My very first impression of Vietnam was a strange and sickening odor I had never before smelled. Someone asked the bus driver what that awful smell was, and after laughing out loud, he boomed back over the whistling bus engine, “Don’t worry, you’ll get used to that. It’s just Willie, the shit burner.” We all laughed as though this simple answer cleared all doubt from our minds, but my friend Bud Dykes leaned over and said, “Who in the hell is Willie the shit burner?” After riding through what seemed to be miles of Quonset huts and tents, we concluded that what Willie did was exactly what his name implied. Willie, as he was always called, was the local Vietnamese senior citizen, usually too old to serve in the military, who was hired by the GIs to dispose of human excrement.

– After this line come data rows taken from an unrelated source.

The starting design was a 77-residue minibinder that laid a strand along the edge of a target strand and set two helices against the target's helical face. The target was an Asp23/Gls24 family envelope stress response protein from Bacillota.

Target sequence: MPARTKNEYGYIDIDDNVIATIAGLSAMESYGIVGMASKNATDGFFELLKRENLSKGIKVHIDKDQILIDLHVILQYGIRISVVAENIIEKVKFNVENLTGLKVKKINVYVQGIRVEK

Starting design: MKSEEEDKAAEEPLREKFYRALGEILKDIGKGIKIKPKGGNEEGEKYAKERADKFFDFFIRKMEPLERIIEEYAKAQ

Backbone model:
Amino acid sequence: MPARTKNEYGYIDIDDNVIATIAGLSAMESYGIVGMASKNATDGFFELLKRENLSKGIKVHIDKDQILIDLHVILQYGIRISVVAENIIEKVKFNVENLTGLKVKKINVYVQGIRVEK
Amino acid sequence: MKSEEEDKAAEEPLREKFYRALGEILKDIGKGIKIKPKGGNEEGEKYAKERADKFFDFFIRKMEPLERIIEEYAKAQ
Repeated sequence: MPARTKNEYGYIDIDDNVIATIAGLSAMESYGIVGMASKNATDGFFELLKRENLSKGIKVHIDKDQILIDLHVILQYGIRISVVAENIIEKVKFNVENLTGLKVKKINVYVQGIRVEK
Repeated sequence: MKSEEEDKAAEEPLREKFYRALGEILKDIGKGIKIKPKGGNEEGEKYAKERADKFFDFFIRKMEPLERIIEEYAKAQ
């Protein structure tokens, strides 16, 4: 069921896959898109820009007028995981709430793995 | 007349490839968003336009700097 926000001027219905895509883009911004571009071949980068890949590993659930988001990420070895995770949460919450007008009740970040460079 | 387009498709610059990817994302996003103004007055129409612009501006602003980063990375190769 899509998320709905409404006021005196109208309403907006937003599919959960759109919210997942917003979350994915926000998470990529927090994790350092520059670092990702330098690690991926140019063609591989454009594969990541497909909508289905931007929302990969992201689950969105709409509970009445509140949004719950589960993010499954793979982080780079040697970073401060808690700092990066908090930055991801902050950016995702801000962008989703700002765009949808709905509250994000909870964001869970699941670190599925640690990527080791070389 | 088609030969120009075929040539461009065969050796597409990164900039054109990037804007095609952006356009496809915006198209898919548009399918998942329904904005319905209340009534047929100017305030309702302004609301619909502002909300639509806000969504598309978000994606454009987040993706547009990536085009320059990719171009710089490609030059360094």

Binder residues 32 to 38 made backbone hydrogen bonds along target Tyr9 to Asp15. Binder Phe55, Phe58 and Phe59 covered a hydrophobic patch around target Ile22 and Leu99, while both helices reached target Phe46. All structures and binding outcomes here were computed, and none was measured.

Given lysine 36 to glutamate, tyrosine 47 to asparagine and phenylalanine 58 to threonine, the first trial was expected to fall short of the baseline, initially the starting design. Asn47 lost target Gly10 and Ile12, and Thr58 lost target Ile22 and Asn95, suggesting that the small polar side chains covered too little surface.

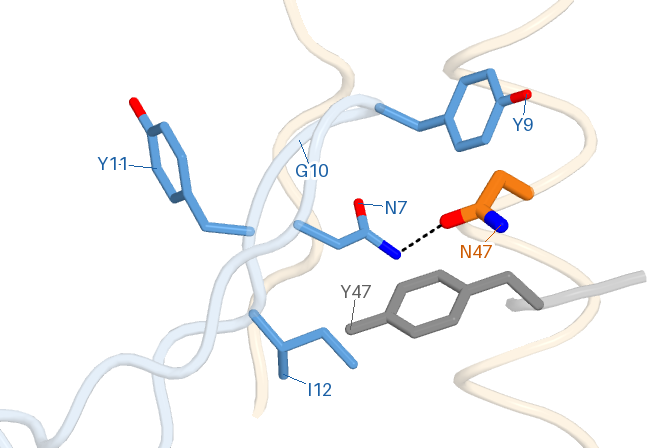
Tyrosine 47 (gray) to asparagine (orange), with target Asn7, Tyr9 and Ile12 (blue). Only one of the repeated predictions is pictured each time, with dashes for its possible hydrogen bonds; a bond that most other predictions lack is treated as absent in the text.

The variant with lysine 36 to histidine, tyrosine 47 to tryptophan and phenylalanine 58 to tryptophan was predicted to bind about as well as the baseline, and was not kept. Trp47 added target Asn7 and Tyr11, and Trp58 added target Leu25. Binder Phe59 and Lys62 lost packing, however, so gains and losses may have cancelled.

All of the base camps had latrines constructed of plywood and screen with a boxed-in bench on the inside, and ten-inch-wide holes sawed in the bench. On the outside rear of these outhouses was a hinged door for placing or removing a sawed-in-two steel drum. These drums served as the receptacles for the latrines and consequently had to be cleaned out daily. This is where Willie came into the picture. The poor old fellow who was unlucky enough to get this job assignment had to open up the back door, slide out the drum, and pour in kerosene, while stirring with a steel fence stake. It usually took about half a day to burn out these barrels, and you could count on finding ol’ Willie stooped over a cluster of billowing barrels, always smiling and stirring.
 
Our bus ride ended at a group of newly constructed buildings that appeared to have been built especially for us, for someone had hung up a banner that read, “Welcome, you bastards of Bastogne.” It seemed ironic that we were not associated with the current, unpopular war, but rather with past history and a much more popular conflict.
 
We spent the rest of the day there and took care of menial chores, such as exchanging our greenbacks for MPCs (military payment certificates), which looked like multicolored play money. I never did figure out who those women were who appeared on the faces of those funny-looking bills. Someone figured they must be the mistresses of all the presidents who appeared on real U.S. currency.